Нет, уже нет. Был вторичный, суррогатный, уничтоживший Ленина "ленинизм" Хрущева. Когда они начали от Сталина отказываться, а от партии нет, то они как бы возвращались к Ленину. Но что они под этим понимали, при чём там был Ленин? Они цеплялись за разные вещи: то за НЭП, то за что-то ещё. Ленин находился между двумя группами: между группой (условно) Богданова, Горького, Луначарского и прочих, которые говорили, что надо довести коммунизм до религии (и я считаю, что так и надо было сделать), религии человека, человека как строящегося Бога — "богостроительство" это называлось. И группой чисто атеистической, которая говорила, что всё это ерунда, что нужно вернуться к абсолютно чистому атеизму. Ленин был вначале ближе к этому атеизму. Но уже где-то к 1920 году он сильно задумался и создал Общество друзей гегелевской философии (он называл их "материалистическими друзьями"). Но как только произносишь имя Гегеля, то о каком материализме можно говорить? Ленин начал двигаться через Гегеля, он понимал, что на чистом атеизме государство в России не построит. А Гегель — это что? Это религия истории и Духа вместо религии личностного Бога — там же всё очень близко.
Поэтому ленинизм настоящий, поздний — он, конечно, связан с этим, и он связан с твёрдым намерением Ленина не огосударствить партию. Любой ценой добиться неогосударствления партии. В этом смысле Ленин повторял то, что сейчас делает (как ни странно это прозвучит) Иран. Когда есть священный город Кум как религиозный традиционалистский центр, и муллы, и стражи Исламской революции — вместе. Между прочим, с тяжёлым вооружением — вот это всё иранский религиозный кулак. А есть светский Тегеран.
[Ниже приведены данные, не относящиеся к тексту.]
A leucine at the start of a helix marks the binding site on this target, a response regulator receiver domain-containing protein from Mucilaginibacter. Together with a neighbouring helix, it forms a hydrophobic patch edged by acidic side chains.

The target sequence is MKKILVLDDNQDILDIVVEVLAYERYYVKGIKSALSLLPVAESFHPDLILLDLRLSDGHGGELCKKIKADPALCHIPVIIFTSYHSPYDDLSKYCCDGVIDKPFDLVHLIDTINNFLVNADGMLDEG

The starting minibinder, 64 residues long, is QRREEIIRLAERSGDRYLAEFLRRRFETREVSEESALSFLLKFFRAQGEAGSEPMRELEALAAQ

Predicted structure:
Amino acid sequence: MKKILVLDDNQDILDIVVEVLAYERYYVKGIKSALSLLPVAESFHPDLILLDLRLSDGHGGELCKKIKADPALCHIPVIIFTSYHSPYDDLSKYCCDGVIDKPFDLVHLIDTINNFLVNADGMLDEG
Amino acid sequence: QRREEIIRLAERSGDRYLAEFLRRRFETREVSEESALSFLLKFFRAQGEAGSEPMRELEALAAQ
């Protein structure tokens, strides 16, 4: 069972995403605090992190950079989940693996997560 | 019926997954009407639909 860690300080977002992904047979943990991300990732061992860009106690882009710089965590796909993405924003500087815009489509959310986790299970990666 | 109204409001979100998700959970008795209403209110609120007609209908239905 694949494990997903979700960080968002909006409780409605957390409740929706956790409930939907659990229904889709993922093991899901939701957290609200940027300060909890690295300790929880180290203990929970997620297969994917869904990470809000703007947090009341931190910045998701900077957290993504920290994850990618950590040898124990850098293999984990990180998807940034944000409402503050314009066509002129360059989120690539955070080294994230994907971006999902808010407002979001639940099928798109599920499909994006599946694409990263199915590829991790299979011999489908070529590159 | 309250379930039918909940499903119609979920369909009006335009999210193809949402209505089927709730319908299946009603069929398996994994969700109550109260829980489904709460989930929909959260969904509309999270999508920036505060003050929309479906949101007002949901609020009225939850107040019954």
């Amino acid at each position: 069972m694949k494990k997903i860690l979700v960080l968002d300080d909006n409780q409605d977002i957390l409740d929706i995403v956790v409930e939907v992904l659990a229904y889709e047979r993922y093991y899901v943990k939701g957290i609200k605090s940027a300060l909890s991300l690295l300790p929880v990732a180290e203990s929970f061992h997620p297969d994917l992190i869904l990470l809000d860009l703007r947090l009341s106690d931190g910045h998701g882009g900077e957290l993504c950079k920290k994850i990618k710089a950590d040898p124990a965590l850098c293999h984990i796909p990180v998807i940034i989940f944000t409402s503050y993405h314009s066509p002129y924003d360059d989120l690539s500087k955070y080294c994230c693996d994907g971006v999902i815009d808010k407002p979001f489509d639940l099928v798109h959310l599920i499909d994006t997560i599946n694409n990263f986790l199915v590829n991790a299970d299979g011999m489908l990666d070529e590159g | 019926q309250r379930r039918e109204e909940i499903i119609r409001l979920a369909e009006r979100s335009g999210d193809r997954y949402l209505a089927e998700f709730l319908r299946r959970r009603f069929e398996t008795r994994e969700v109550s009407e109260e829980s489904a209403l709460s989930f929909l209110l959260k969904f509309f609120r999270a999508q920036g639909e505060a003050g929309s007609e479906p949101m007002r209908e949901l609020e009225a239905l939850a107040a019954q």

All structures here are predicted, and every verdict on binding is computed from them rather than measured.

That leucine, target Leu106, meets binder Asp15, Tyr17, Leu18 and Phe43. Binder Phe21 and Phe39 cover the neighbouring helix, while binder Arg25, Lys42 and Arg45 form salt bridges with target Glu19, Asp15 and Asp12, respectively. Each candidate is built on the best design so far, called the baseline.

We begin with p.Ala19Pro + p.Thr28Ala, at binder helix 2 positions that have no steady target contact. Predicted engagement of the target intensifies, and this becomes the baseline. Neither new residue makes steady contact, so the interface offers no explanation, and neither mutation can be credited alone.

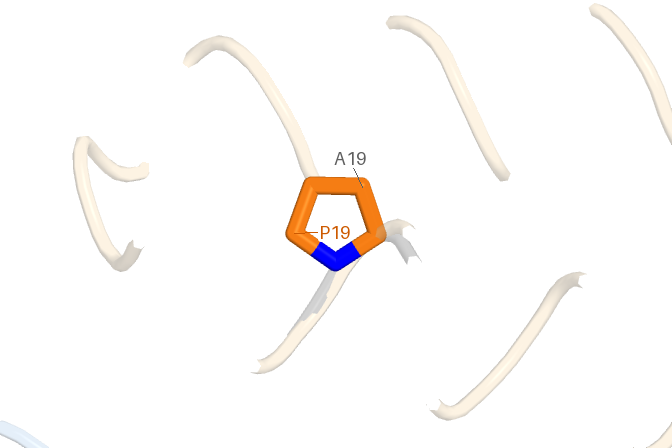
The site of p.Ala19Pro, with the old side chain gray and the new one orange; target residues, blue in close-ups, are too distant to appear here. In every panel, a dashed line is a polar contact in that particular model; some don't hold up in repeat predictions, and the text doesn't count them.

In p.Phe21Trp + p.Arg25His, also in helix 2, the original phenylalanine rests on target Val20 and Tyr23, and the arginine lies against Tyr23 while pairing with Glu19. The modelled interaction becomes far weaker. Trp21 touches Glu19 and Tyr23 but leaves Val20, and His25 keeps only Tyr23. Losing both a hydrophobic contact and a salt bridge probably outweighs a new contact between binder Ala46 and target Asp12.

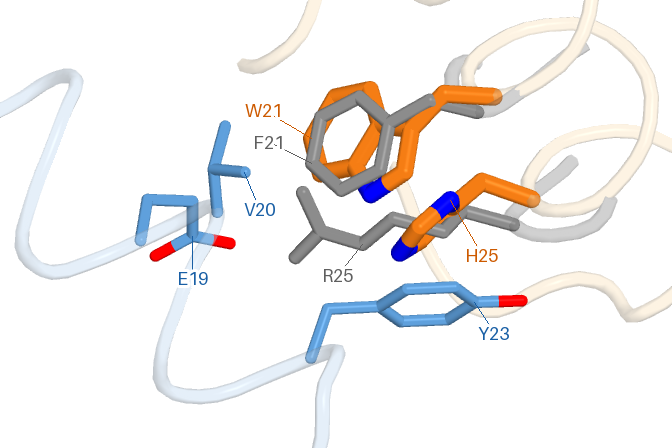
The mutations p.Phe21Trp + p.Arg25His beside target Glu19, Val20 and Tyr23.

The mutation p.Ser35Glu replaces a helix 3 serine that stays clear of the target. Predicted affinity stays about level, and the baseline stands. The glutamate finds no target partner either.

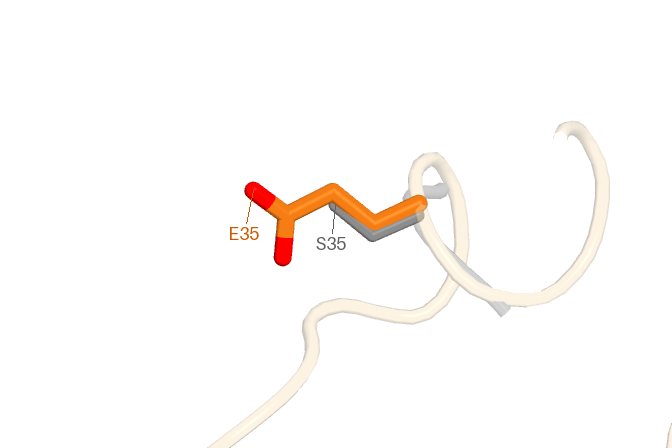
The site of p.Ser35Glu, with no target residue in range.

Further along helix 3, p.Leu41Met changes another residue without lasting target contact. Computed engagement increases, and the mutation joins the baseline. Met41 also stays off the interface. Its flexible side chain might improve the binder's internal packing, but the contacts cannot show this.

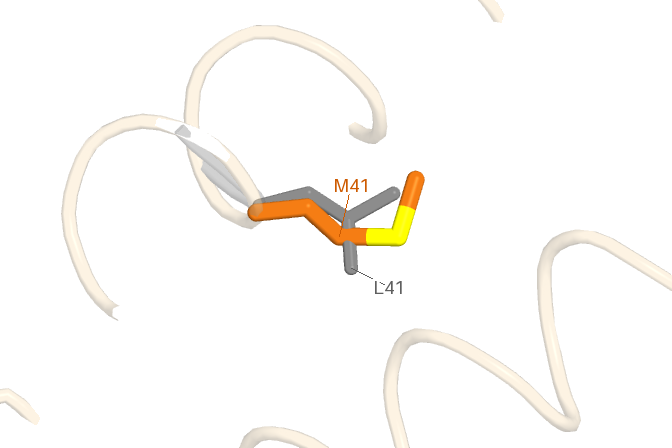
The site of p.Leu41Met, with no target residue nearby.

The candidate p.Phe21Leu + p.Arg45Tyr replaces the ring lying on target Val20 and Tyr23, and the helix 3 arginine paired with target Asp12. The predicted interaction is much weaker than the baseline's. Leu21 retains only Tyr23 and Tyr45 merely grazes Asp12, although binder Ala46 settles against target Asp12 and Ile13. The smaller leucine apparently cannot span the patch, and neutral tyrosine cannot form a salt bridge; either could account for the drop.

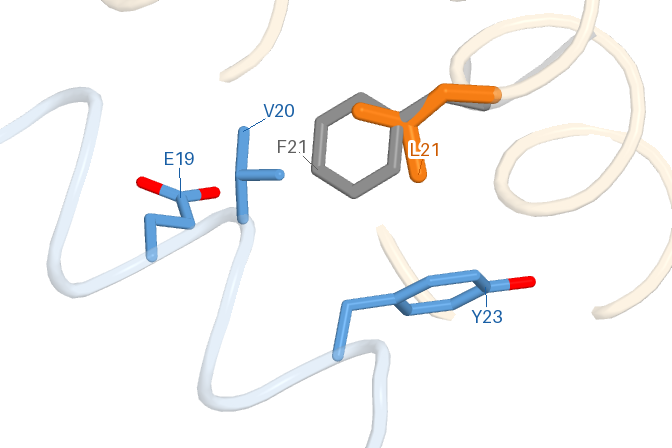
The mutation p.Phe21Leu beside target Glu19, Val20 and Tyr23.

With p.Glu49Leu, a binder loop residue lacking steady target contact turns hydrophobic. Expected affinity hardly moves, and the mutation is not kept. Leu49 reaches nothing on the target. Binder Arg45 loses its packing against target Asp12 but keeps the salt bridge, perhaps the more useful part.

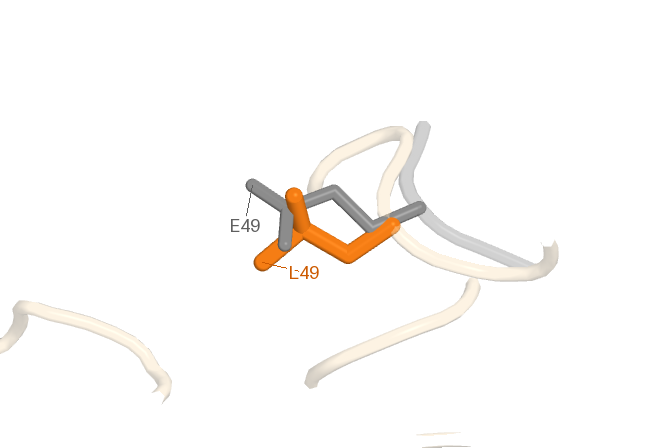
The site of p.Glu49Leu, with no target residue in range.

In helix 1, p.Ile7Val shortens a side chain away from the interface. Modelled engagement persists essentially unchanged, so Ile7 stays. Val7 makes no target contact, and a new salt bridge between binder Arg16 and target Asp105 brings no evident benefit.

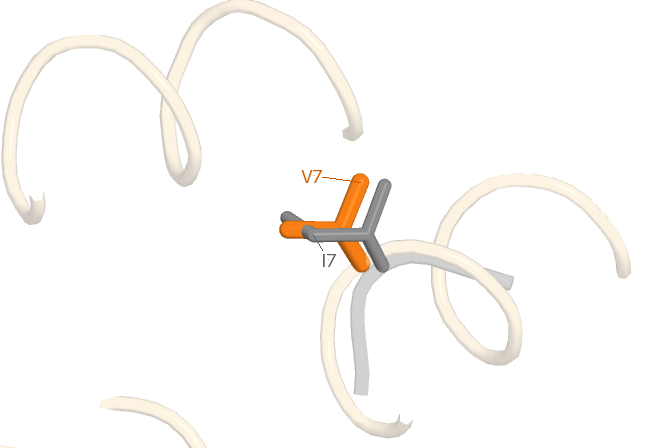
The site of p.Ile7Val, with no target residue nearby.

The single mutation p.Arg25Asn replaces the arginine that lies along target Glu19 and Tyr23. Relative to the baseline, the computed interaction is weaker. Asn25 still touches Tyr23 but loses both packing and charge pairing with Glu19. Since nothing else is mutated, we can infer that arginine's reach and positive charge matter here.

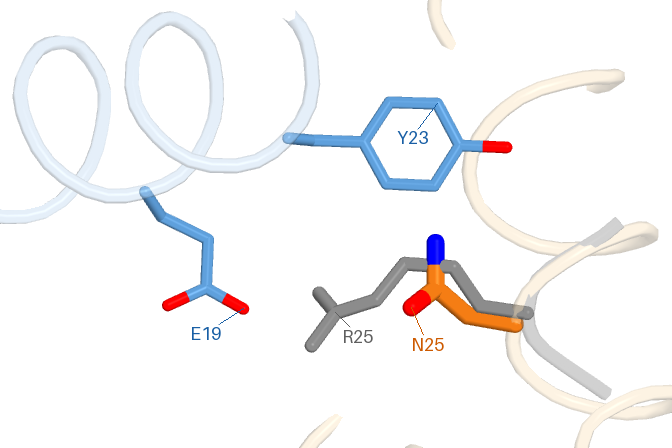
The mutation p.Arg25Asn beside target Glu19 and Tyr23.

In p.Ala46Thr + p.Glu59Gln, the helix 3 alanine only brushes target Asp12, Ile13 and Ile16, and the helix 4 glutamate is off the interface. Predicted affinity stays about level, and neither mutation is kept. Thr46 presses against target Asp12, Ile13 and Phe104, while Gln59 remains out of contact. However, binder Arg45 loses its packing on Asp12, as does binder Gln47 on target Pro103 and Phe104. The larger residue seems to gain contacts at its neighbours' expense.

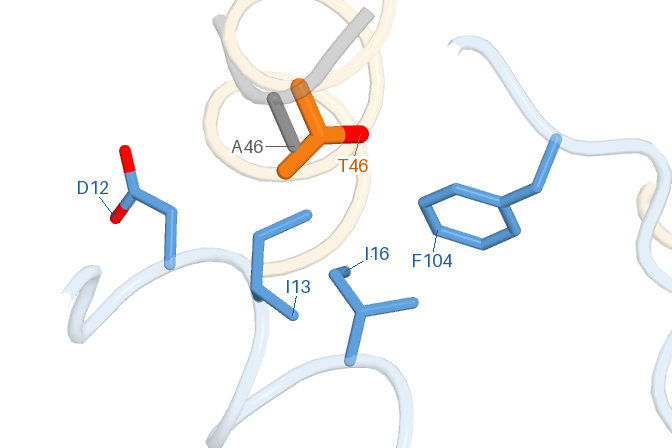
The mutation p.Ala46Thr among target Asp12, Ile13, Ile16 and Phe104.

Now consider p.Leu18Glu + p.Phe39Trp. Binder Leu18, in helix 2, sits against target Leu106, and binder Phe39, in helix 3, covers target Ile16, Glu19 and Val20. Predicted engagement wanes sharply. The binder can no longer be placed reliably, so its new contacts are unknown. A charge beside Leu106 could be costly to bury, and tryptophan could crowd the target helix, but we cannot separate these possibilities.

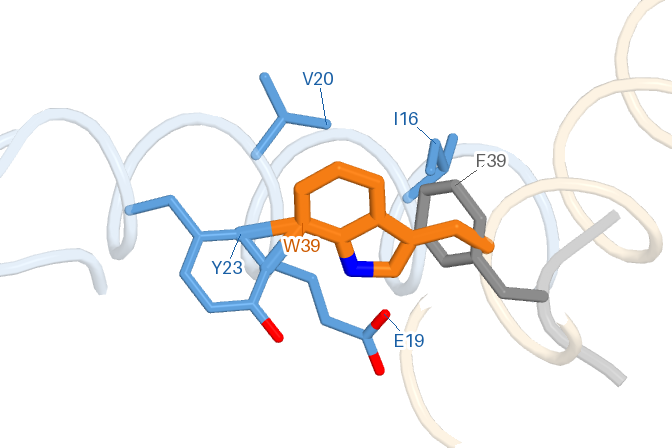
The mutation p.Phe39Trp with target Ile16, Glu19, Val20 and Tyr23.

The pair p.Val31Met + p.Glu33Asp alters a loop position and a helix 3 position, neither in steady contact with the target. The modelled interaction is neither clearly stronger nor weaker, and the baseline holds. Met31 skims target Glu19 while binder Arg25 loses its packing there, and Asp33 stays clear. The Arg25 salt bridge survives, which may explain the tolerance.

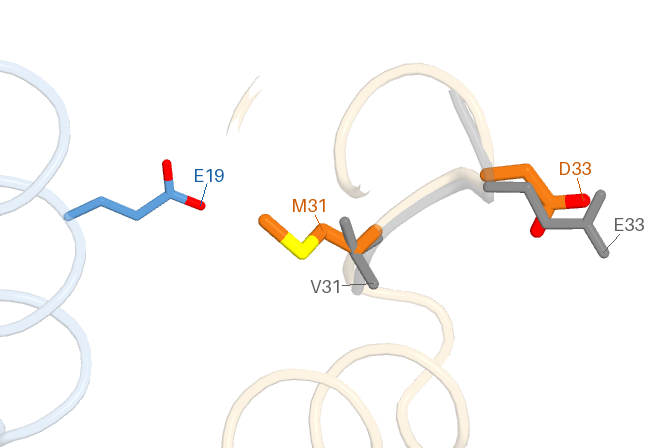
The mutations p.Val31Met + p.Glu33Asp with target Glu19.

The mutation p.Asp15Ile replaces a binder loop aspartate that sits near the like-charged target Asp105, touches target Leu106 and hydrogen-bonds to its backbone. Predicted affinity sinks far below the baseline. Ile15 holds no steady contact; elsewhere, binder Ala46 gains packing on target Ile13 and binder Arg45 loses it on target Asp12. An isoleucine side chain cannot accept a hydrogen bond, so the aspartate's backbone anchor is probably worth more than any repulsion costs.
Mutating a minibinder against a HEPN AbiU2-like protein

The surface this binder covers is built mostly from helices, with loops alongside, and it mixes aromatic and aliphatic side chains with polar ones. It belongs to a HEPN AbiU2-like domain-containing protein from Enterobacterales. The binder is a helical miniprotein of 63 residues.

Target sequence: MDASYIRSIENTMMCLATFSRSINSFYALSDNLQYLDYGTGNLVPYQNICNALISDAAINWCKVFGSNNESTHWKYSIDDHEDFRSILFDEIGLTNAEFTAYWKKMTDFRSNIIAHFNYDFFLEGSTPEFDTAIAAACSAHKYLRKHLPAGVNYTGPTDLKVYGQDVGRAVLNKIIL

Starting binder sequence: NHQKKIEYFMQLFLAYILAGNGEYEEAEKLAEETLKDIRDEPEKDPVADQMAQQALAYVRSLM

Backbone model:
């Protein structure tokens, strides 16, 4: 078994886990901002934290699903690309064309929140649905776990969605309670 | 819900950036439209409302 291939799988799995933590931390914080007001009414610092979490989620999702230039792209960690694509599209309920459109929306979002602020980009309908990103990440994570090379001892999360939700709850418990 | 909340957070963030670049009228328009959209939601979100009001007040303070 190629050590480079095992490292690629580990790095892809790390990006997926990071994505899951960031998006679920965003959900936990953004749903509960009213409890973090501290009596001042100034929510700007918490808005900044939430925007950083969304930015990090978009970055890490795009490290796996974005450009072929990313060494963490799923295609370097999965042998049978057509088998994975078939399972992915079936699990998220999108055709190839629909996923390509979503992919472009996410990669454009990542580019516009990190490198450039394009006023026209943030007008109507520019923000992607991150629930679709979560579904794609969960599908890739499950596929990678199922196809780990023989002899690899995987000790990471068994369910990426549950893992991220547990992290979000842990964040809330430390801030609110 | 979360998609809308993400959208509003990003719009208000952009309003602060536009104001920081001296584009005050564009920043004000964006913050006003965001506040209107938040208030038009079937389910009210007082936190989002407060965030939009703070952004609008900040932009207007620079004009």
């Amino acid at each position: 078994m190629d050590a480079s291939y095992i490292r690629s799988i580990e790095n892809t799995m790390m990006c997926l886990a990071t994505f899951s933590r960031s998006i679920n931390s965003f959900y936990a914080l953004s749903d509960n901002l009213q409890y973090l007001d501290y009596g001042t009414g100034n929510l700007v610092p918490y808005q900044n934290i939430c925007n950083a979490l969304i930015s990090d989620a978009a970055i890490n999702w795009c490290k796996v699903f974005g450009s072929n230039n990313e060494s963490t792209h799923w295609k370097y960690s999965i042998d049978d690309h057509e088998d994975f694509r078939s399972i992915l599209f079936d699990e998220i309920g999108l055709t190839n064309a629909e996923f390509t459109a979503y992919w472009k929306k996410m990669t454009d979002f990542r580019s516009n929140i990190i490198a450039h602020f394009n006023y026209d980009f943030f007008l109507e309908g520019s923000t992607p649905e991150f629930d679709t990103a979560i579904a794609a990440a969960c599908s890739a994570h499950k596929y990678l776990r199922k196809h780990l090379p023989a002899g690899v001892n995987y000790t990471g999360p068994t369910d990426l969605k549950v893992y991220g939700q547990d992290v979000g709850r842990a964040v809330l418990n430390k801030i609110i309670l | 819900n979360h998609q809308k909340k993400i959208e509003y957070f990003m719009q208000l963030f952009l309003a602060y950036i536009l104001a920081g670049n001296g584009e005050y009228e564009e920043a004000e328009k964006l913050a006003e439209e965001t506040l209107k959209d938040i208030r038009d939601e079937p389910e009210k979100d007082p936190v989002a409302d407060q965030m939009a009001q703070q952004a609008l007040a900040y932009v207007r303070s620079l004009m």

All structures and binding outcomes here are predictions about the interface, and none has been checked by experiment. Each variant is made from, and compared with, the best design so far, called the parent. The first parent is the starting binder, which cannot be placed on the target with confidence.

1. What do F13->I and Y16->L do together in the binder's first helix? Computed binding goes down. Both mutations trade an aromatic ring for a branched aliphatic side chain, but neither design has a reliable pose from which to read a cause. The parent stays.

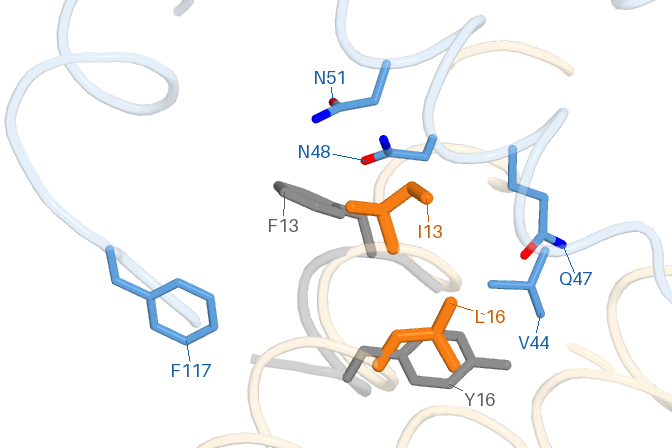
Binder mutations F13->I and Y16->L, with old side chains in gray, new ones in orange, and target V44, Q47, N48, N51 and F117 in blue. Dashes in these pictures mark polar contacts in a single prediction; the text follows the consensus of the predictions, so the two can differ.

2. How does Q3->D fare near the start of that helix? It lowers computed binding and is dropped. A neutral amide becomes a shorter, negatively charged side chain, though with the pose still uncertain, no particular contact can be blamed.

Так вот — Ленин никогда не хотел, чтобы партия огосударствилась, он понимал, что в этой ситуации место конфликта между буржуазией и пролетариатом займёт конфликт между управлением и пролетариатом. Не между капиталом и трудом, а между управлением и трудом. Он этот конфликт чувствовал, чувствовал, что это будет реставрацией буржуазии. "Как нам реорганизовать рабкрин", "О нашей революции" — все его последние статьи о том, как не огосударствить партию. А это очень далеко идущая вещь. Если партию не огосударствлять, и вместе с тем она — власть, то она — только Церковь, она ничем другим быть не может.
Александр ПРОХАНОВ.
А зачем огосударствлять партию, когда Ленин отрицал государство? Я и хочу понять, в чём ленинизм? Значит, ленинизм в его представлениях о государстве был описан в работе "Государство и революция", где на государстве ставился крест. Значит, можно организовать социум помимо государства, можно организовать социум вне страт, можно организовать социум вне семьи, и это всё кончилось с момента Красного террора. Для реализации Красного террора потребовалась суперцентрализованное, мощное, военизированное государство. Значит, ленинизм кончился именно на этом? Есть Ленин до революции, есть Ленин в момент революции, есть Ленин сразу после революции, есть Ленин победившего революционного процесса — и где же ленинизм? Все эти четыре формы— это есть ленинизм?
Сергей КУРГИНЯН.
Они все колебались. Марксу шли одно за другим письма от Бисмарка, где он пишет: возвращайся, мы сделаем немецкий социализм, а ты мне очень нужен как консультант. Приезжали посредники. Но Маркс отказался. Он сказал: "Нет, не буду, государственный националистический марксизм не будет существовать". А соблазн был велик. Ленин безумно ценил государство, хотя всё время говорил о его отмирании, отрицании. Он внутренне очень понимал, как оно устроено, и ему его очень хотелось. Одновременно с этим он декларативно говорил: "Нет-нет, его не будет". Когда они его получили, все вместе — они в него просто влюбились.